Activity
From the entries below, copy every line that has the word "with".

Input
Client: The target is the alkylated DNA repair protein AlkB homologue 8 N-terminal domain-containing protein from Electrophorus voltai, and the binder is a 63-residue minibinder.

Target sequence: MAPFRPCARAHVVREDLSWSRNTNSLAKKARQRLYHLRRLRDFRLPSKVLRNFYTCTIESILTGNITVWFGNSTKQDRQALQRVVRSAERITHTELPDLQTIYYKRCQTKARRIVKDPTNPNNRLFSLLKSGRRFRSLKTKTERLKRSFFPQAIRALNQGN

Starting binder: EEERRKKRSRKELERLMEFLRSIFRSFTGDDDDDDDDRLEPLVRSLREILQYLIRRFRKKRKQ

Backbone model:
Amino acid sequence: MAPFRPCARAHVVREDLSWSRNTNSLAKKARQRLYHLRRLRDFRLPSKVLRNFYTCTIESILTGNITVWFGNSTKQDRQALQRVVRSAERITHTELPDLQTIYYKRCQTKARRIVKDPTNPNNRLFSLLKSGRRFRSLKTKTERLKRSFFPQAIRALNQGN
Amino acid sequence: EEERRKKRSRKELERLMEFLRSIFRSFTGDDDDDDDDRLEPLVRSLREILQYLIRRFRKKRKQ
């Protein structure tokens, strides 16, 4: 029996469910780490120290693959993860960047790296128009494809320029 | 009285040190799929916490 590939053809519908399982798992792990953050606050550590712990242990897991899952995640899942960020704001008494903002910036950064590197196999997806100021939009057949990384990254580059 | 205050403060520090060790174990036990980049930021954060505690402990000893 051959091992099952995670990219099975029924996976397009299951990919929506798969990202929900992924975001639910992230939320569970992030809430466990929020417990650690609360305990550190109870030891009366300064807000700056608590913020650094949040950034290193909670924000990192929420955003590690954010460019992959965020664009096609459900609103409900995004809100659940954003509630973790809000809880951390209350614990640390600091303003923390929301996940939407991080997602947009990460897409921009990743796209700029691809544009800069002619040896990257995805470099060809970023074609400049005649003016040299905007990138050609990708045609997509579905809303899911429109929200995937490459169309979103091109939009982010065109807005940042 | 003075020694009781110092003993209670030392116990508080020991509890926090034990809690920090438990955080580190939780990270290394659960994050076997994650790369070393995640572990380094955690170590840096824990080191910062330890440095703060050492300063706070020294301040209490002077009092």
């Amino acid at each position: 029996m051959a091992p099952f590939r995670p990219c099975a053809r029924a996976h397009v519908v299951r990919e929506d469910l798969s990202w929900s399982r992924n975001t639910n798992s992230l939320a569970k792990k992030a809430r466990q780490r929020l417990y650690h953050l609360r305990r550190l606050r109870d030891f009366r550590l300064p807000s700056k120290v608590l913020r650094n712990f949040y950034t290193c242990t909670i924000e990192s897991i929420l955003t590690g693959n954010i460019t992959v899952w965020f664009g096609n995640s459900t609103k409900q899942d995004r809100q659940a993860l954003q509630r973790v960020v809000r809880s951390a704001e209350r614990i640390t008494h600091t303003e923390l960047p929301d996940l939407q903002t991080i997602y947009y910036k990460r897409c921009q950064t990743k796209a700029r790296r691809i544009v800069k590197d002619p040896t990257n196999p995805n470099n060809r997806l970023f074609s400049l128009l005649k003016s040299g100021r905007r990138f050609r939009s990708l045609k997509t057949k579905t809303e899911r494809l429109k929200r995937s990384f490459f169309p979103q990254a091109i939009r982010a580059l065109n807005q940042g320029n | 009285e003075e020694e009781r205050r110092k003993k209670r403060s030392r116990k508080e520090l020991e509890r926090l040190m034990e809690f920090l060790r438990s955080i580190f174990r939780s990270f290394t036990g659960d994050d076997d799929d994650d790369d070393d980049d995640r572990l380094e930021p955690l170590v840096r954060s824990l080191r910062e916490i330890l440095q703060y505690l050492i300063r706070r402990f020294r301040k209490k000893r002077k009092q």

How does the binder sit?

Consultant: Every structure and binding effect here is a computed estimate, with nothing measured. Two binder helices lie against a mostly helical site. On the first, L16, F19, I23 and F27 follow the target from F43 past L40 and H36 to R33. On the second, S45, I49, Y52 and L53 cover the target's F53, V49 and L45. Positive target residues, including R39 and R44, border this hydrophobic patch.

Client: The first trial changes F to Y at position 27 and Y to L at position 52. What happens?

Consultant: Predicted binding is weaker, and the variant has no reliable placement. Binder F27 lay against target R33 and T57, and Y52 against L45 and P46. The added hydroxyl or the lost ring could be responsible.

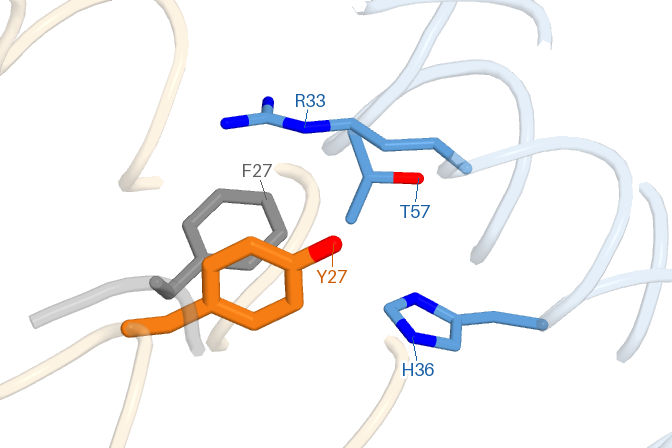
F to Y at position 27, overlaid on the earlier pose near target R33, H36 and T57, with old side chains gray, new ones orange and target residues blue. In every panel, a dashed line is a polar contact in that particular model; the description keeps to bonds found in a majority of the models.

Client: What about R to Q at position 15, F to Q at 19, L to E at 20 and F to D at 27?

Output below
Consultant: Every structure and binding effect here is a computed estimate, with nothing measured. Two binder helices lie against a mostly helical site. On the first, L16, F19, I23 and F27 follow the target from F43 past L40 and H36 to R33. On the second, S45, I49, Y52 and L53 cover the target's F53, V49 and L45. Positive target residues, including R39 and R44, border this hydrophobic patch.
F to Y at position 27, overlaid on the earlier pose near target R33, H36 and T57, with old side chains gray, new ones orange and target residues blue. In every panel, a dashed line is a polar contact in that particular model; the description keeps to bonds found in a majority of the models.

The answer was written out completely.